### Exercise description
Each line below from the one containing "The starting antibody" through the one containing "Computed backbone of" is to be given again exactly, and no line outside that span.

(Data extracted from a collection)

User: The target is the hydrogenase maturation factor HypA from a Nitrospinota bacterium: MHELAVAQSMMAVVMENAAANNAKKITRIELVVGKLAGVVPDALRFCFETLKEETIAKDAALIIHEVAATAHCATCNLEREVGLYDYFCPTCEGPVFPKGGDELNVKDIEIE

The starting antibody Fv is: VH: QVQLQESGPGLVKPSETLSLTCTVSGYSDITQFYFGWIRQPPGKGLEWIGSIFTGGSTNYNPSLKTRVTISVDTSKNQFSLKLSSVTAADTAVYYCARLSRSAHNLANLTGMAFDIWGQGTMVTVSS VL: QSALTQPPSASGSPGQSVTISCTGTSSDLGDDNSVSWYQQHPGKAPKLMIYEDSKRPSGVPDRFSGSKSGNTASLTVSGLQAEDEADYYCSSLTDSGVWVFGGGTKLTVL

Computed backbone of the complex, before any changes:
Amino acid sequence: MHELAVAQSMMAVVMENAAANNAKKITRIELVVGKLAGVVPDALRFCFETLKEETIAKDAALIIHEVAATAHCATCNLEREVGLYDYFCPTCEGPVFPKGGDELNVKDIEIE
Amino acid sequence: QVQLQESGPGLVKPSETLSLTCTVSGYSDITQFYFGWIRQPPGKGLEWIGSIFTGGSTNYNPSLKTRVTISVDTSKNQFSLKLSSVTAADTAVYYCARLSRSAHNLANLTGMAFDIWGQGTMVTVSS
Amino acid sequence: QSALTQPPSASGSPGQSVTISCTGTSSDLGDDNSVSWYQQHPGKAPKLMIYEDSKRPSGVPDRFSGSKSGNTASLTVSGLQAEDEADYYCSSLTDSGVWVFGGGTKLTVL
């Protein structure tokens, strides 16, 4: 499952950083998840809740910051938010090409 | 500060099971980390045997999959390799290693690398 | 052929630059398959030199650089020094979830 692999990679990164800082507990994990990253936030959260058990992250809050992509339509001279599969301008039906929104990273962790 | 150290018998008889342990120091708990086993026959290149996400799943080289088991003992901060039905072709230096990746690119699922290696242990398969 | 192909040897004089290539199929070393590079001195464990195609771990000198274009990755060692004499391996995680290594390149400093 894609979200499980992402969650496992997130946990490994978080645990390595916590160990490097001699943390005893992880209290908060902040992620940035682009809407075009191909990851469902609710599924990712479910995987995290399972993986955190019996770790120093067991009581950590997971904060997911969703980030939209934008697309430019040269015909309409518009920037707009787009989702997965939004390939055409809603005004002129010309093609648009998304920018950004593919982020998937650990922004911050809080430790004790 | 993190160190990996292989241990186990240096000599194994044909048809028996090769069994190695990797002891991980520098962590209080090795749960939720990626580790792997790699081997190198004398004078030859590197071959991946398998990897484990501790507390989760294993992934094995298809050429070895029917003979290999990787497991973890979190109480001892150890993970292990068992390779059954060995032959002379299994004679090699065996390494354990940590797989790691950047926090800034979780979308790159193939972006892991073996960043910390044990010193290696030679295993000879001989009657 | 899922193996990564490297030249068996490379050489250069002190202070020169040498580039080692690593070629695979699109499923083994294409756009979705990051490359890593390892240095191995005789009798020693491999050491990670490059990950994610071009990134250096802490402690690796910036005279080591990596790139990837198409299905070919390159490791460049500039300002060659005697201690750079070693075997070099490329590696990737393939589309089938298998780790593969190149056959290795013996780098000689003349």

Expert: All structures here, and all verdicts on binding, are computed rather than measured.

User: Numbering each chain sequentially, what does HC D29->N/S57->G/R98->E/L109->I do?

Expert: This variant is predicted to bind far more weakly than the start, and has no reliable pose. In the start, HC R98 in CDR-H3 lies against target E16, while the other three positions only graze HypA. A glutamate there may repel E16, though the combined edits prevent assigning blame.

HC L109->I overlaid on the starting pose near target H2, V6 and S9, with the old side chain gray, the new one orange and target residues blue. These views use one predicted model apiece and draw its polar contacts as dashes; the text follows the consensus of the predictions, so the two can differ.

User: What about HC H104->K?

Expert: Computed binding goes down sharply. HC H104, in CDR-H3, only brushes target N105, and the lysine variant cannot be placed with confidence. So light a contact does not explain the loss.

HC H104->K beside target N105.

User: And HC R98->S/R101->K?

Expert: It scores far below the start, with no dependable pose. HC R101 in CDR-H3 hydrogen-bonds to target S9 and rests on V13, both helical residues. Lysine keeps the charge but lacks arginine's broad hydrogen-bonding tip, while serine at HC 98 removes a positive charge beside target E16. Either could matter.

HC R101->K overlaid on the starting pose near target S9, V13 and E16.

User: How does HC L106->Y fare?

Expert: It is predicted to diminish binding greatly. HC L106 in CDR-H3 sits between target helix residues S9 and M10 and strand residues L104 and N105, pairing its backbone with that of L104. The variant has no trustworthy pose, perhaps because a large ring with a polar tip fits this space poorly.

### Answer below
The starting antibody Fv is: VH: QVQLQESGPGLVKPSETLSLTCTVSGYSDITQFYFGWIRQPPGKGLEWIGSIFTGGSTNYNPSLKTRVTISVDTSKNQFSLKLSSVTAADTAVYYCARLSRSAHNLANLTGMAFDIWGQGTMVTVSS VL: QSALTQPPSASGSPGQSVTISCTGTSSDLGDDNSVSWYQQHPGKAPKLMIYEDSKRPSGVPDRFSGSKSGNTASLTVSGLQAEDEADYYCSSLTDSGVWVFGGGTKLTVL

Computed backbone of the complex, before any changes:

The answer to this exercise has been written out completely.